A data warehouse can be built top down or bottom up. To build a top-down warehouse, you need to form a complete picture or logical data model for the entire organization (or all the subsystems that are within the scope of the project, such as all financial systems). In contrast, building a warehouse from the bottom up takes a much more departmental or specific business-area focus (such as Sales Order system only). This breaks the task of modeling the data into more manageable chunks. Such a departmental approach produces data marts that are potentially subsets of the overall data warehouse. The bottom-up approach can simplify implementation. It helps get departmental or business-area information to the people who need it, makes it easier to protect sensitive data, and results in better query response times because data marts deal with less data. The potential risk in the data mart approach is that disparity in data-mart implementation can result in a logically disjointed enterprise data warehouse if efforts aren't carefully coordinated across the organization.

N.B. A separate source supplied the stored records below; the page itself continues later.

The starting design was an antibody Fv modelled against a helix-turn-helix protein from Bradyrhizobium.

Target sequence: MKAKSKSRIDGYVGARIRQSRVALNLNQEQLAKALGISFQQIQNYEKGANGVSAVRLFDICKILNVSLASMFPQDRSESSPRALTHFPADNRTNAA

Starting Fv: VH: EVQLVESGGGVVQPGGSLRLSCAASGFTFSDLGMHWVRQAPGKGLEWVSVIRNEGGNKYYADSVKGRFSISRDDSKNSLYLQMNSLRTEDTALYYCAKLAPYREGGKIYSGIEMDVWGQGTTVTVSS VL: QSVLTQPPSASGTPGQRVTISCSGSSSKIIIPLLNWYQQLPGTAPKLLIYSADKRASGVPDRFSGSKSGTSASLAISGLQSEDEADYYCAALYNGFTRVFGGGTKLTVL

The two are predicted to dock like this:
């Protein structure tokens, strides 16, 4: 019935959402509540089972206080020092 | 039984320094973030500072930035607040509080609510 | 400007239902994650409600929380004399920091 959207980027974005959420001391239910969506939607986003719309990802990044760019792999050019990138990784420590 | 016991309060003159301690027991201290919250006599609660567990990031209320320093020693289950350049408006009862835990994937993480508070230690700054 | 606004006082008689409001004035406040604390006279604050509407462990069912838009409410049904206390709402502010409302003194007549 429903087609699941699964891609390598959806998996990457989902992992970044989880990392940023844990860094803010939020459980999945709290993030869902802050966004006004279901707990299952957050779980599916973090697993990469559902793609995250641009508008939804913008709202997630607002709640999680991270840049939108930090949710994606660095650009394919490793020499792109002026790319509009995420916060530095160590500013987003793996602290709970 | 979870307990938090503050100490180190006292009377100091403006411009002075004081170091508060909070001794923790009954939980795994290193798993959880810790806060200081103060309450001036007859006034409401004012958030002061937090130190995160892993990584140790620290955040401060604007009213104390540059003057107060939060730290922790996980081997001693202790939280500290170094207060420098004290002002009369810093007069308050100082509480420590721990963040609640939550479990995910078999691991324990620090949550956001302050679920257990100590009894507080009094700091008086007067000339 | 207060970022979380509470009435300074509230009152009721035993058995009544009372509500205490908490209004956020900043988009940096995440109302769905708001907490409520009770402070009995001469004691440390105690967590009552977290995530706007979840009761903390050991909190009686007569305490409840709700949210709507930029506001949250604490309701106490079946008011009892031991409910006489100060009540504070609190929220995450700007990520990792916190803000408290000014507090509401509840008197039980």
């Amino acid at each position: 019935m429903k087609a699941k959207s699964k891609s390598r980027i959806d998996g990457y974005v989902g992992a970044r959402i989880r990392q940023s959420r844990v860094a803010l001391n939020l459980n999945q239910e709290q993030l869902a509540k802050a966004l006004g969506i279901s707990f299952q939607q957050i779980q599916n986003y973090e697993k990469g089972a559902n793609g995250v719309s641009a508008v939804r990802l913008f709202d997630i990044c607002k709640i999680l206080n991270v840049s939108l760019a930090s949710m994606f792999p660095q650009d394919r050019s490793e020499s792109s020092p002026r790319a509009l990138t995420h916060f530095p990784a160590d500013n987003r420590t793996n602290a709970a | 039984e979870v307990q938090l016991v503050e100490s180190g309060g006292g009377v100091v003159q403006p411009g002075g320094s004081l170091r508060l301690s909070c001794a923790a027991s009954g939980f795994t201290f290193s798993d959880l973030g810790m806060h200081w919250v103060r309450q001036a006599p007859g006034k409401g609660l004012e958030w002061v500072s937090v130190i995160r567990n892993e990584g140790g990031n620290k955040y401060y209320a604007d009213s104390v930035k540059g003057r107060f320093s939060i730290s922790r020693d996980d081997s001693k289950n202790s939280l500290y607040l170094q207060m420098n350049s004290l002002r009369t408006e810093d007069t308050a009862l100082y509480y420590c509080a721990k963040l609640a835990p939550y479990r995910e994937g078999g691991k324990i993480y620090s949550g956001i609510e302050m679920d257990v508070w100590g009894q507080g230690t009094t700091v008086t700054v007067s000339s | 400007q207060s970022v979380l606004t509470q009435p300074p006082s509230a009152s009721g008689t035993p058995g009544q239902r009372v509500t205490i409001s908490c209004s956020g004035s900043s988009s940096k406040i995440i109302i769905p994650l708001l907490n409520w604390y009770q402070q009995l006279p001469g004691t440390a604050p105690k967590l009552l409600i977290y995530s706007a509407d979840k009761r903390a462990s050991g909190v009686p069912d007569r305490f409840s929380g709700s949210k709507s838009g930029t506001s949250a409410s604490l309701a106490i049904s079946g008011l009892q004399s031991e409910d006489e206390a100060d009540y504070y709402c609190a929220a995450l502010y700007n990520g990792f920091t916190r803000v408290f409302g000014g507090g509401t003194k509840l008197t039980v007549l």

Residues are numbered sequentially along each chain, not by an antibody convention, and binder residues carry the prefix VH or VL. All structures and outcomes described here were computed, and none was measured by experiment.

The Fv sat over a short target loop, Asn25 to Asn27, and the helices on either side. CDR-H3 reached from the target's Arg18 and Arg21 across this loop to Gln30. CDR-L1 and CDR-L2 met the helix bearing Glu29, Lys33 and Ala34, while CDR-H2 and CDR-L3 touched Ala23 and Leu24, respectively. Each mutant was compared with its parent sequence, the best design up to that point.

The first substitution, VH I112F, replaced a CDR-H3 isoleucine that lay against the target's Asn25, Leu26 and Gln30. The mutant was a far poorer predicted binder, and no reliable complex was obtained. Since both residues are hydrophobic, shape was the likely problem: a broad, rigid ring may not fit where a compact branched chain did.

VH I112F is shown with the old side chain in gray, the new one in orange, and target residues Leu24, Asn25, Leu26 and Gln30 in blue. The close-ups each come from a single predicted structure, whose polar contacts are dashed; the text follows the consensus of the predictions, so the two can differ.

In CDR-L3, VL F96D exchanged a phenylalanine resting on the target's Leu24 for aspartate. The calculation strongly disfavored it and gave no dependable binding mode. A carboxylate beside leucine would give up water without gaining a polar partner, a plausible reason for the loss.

Before you embark on an OLAP database creation effort, the time you spend understanding the underlying requirements is the best time you can give your effort. If scope is set correctly, you will be able to achieve an industrial-strength OLAP design without much difficulty.
First, you need to take care of some ground work:
Assess the scope of what you want to represent in the DSS environment carefully. Start small, as the bottom-up approach suggests. For instance, just tackle the Sales data facts.

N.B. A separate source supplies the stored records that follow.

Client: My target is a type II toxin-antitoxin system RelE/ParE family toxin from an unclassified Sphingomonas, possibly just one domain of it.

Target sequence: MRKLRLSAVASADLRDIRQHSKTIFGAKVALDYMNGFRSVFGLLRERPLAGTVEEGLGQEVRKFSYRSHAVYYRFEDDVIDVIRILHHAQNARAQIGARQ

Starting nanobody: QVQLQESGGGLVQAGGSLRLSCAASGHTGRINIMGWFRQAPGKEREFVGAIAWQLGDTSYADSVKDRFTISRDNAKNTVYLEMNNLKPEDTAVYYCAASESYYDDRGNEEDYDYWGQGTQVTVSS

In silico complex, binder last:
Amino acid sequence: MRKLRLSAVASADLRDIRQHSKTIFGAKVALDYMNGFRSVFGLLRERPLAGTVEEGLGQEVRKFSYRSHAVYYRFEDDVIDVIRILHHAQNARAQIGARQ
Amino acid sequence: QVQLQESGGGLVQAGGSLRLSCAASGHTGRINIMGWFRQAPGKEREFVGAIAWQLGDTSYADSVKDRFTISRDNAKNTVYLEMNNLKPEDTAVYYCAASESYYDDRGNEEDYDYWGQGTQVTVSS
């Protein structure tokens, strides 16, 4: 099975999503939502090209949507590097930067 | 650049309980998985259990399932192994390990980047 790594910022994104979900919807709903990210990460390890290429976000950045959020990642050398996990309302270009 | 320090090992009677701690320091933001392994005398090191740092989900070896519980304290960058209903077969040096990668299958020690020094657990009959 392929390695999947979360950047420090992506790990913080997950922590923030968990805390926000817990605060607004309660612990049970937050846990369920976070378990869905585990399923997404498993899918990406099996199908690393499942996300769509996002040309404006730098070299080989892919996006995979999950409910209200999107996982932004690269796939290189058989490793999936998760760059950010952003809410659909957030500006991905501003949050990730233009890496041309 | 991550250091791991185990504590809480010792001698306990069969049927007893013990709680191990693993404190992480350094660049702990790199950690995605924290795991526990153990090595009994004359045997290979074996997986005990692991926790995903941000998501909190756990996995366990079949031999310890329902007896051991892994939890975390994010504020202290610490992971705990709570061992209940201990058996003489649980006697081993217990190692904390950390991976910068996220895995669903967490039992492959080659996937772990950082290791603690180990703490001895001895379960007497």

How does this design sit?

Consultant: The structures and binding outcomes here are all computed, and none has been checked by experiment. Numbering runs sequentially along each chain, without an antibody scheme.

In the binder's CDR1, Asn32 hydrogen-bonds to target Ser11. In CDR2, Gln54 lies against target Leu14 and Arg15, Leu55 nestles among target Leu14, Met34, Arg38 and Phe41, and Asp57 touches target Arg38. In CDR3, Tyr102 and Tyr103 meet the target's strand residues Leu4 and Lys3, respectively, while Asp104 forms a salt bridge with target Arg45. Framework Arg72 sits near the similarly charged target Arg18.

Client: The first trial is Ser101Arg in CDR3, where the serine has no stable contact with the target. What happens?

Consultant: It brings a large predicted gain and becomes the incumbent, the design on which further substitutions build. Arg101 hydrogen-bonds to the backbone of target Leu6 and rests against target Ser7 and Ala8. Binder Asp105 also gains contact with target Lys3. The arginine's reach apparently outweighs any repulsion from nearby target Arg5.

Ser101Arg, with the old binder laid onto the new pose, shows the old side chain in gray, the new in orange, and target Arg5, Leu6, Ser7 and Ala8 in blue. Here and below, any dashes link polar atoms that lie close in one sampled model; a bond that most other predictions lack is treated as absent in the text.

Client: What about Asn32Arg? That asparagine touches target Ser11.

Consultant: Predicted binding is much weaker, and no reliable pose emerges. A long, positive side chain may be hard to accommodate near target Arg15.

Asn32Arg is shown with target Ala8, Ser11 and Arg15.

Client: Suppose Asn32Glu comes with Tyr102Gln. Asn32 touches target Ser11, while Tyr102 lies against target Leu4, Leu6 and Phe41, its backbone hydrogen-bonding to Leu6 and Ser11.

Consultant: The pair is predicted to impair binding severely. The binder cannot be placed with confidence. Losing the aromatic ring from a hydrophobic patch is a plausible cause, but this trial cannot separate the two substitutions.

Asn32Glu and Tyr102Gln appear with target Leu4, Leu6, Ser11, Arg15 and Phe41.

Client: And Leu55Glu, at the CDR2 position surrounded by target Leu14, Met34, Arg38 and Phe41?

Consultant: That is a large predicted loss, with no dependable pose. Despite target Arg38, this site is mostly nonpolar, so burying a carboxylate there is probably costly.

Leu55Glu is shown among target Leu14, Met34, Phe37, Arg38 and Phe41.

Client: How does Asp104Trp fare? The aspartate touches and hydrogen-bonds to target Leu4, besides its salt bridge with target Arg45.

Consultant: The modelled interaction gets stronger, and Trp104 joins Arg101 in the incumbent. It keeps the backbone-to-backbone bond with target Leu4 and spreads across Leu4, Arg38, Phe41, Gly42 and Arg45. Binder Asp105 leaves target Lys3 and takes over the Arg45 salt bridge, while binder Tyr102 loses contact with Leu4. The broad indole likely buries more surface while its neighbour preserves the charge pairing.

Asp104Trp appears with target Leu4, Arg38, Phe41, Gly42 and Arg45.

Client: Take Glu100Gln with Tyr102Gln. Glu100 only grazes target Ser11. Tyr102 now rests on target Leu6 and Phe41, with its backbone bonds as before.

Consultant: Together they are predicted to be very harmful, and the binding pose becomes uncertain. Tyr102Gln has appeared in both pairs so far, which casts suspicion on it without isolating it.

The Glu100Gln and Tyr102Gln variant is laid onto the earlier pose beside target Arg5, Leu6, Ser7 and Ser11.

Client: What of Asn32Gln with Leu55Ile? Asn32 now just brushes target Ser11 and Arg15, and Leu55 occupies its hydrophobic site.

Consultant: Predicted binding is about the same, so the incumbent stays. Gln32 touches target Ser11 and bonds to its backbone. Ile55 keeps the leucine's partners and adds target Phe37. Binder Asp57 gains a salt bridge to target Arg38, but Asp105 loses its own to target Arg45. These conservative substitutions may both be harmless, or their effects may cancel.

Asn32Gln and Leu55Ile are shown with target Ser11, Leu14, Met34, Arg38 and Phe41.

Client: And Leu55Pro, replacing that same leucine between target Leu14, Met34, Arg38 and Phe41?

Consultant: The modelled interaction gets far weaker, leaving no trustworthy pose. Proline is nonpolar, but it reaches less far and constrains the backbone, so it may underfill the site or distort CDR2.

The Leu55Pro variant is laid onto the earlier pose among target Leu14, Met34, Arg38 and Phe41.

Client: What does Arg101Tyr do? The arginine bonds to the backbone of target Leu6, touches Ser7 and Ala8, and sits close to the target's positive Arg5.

Coordinate your efforts with other related DSS efforts. Let people know that you are carving out a specific subject area or departmental data and, when you finish, publish your design to everyone.
Seek out any shared dimensions that might have already been created for other cubes. You will want to leverage these as much as possible for data consistency and non-redundant processing sake.
Understand your datasources. The OLAP cube you create will only be as good as the data you put into it. It's best to understand the dirty data issues of what you are about to touch long before you try to build an OLAP cube with it.